> **Your goal**
Write out exactly, with no other output, the lines below from the one that contains "Close-up of D52Y" through the end.

> **Records shown**
Start of Block

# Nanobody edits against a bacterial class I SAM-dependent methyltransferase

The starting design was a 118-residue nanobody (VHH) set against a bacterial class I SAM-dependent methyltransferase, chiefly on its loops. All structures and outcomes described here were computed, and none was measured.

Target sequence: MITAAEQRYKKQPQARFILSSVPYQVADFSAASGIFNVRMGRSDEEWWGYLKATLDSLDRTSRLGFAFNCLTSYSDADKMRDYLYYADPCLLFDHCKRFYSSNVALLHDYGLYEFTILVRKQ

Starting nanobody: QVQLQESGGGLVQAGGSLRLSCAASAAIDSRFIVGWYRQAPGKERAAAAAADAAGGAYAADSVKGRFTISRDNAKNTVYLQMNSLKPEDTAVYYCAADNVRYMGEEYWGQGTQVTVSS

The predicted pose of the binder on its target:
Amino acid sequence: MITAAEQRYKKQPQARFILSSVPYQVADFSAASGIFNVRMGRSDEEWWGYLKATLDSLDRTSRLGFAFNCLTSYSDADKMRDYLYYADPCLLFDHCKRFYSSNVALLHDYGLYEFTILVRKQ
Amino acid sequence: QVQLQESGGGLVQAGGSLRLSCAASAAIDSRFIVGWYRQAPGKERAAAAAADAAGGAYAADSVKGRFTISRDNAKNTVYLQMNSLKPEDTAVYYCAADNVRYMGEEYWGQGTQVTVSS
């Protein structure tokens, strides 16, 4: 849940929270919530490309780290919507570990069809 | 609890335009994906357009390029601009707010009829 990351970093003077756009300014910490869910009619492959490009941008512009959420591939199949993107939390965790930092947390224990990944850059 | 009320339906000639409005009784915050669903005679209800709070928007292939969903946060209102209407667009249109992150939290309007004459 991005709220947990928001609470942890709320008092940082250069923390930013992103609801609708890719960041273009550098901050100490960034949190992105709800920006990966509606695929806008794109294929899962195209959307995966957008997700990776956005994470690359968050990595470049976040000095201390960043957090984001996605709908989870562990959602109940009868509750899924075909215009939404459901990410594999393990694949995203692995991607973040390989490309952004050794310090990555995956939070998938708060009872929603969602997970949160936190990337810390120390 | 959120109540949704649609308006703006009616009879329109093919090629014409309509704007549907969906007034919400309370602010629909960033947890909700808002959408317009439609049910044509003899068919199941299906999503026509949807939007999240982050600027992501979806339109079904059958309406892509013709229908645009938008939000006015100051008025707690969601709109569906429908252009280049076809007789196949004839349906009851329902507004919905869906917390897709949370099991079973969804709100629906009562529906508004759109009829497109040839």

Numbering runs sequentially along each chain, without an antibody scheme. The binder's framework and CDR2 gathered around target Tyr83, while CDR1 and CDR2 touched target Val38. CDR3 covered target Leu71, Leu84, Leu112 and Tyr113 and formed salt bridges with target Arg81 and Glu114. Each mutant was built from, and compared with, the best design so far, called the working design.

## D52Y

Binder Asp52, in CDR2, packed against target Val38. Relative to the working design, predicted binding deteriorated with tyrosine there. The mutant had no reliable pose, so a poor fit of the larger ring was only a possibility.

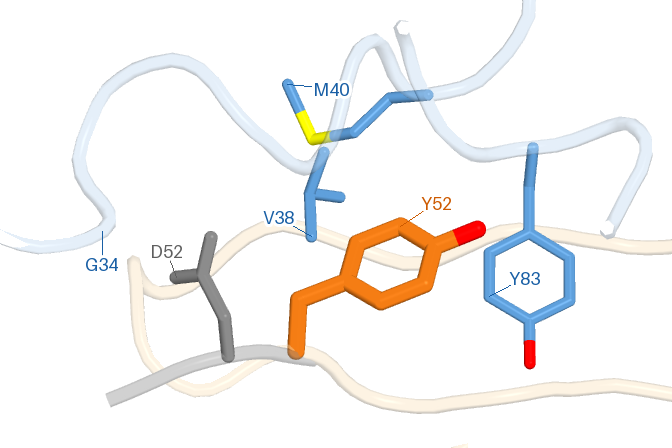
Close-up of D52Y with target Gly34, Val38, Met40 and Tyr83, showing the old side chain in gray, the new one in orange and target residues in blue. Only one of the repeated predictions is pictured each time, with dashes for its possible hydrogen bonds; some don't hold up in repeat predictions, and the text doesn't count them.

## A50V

End of Block

> **Response to the exercise**
Close-up of D52Y with target Gly34, Val38, Met40 and Tyr83, showing the old side chain in gray, the new one in orange and target residues in blue. Only one of the repeated predictions is pictured each time, with dashes for its possible hydrogen bonds; some don't hold up in repeat predictions, and the text doesn't count them.

## A50V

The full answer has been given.